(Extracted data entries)
____

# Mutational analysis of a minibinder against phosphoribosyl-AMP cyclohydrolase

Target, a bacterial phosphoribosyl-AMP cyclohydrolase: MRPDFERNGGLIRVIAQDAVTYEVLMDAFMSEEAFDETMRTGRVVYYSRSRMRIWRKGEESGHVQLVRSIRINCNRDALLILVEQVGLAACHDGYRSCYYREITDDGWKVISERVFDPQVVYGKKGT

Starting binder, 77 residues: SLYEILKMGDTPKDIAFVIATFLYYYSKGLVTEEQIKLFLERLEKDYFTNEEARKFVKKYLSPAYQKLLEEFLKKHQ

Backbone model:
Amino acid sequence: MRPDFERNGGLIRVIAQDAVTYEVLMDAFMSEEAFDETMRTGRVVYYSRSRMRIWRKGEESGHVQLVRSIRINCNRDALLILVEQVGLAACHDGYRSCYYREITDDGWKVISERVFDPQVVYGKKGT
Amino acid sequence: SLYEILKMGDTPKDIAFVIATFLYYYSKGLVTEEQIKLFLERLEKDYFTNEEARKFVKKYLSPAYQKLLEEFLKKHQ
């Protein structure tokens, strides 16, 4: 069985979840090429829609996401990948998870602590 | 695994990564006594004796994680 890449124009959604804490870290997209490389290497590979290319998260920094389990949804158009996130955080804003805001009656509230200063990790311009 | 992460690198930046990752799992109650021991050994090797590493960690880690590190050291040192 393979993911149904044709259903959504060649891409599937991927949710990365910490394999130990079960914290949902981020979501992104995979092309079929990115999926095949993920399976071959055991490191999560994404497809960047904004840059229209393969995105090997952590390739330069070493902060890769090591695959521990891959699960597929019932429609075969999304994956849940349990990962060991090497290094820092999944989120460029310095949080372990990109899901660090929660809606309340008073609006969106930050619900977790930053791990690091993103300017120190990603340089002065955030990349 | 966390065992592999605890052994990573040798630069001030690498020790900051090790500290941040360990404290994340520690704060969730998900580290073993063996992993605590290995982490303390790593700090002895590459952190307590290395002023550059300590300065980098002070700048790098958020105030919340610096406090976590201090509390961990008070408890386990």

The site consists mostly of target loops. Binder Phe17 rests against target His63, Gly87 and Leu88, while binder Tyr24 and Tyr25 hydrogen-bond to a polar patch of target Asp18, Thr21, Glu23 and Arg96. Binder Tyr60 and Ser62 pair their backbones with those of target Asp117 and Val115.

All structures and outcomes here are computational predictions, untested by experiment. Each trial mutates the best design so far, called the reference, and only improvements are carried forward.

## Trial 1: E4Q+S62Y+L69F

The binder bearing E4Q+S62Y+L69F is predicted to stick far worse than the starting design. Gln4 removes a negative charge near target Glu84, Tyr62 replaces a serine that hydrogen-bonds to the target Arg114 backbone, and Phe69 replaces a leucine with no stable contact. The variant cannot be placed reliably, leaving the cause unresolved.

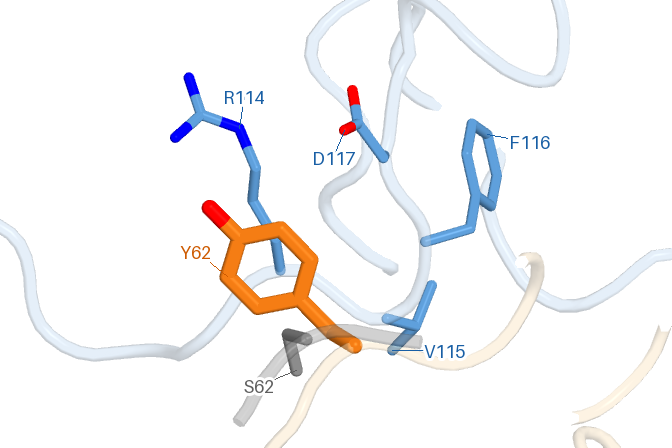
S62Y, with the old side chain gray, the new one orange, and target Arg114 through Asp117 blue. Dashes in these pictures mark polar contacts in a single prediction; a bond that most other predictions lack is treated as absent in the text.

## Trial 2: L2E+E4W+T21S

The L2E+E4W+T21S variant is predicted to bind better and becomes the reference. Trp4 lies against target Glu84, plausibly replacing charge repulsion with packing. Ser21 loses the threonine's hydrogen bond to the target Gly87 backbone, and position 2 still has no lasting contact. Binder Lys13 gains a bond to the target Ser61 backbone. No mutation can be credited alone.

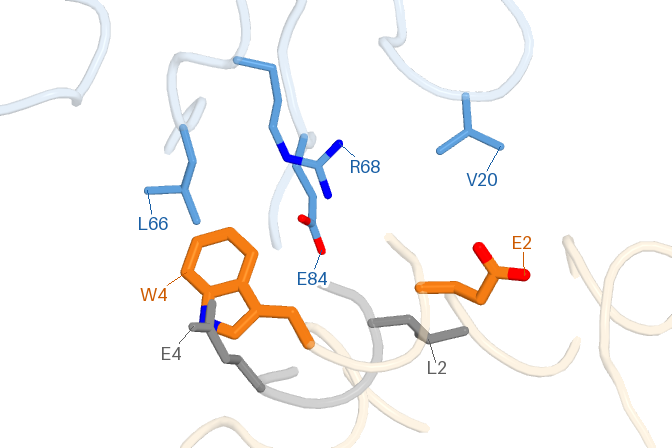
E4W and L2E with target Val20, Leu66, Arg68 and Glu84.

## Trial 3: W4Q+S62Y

____

Where in the entries above does the word "cyclohydrolase" appear? Copy each line that has it.

# Mutational analysis of a minibinder against phosphoribosyl-AMP cyclohydrolase
Target, a bacterial phosphoribosyl-AMP cyclohydrolase: MRPDFERNGGLIRVIAQDAVTYEVLMDAFMSEEAFDETMRTGRVVYYSRSRMRIWRKGEESGHVQLVRSIRINCNRDALLILVEQVGLAACHDGYRSCYYREITDDGWKVISERVFDPQVVYGKKGT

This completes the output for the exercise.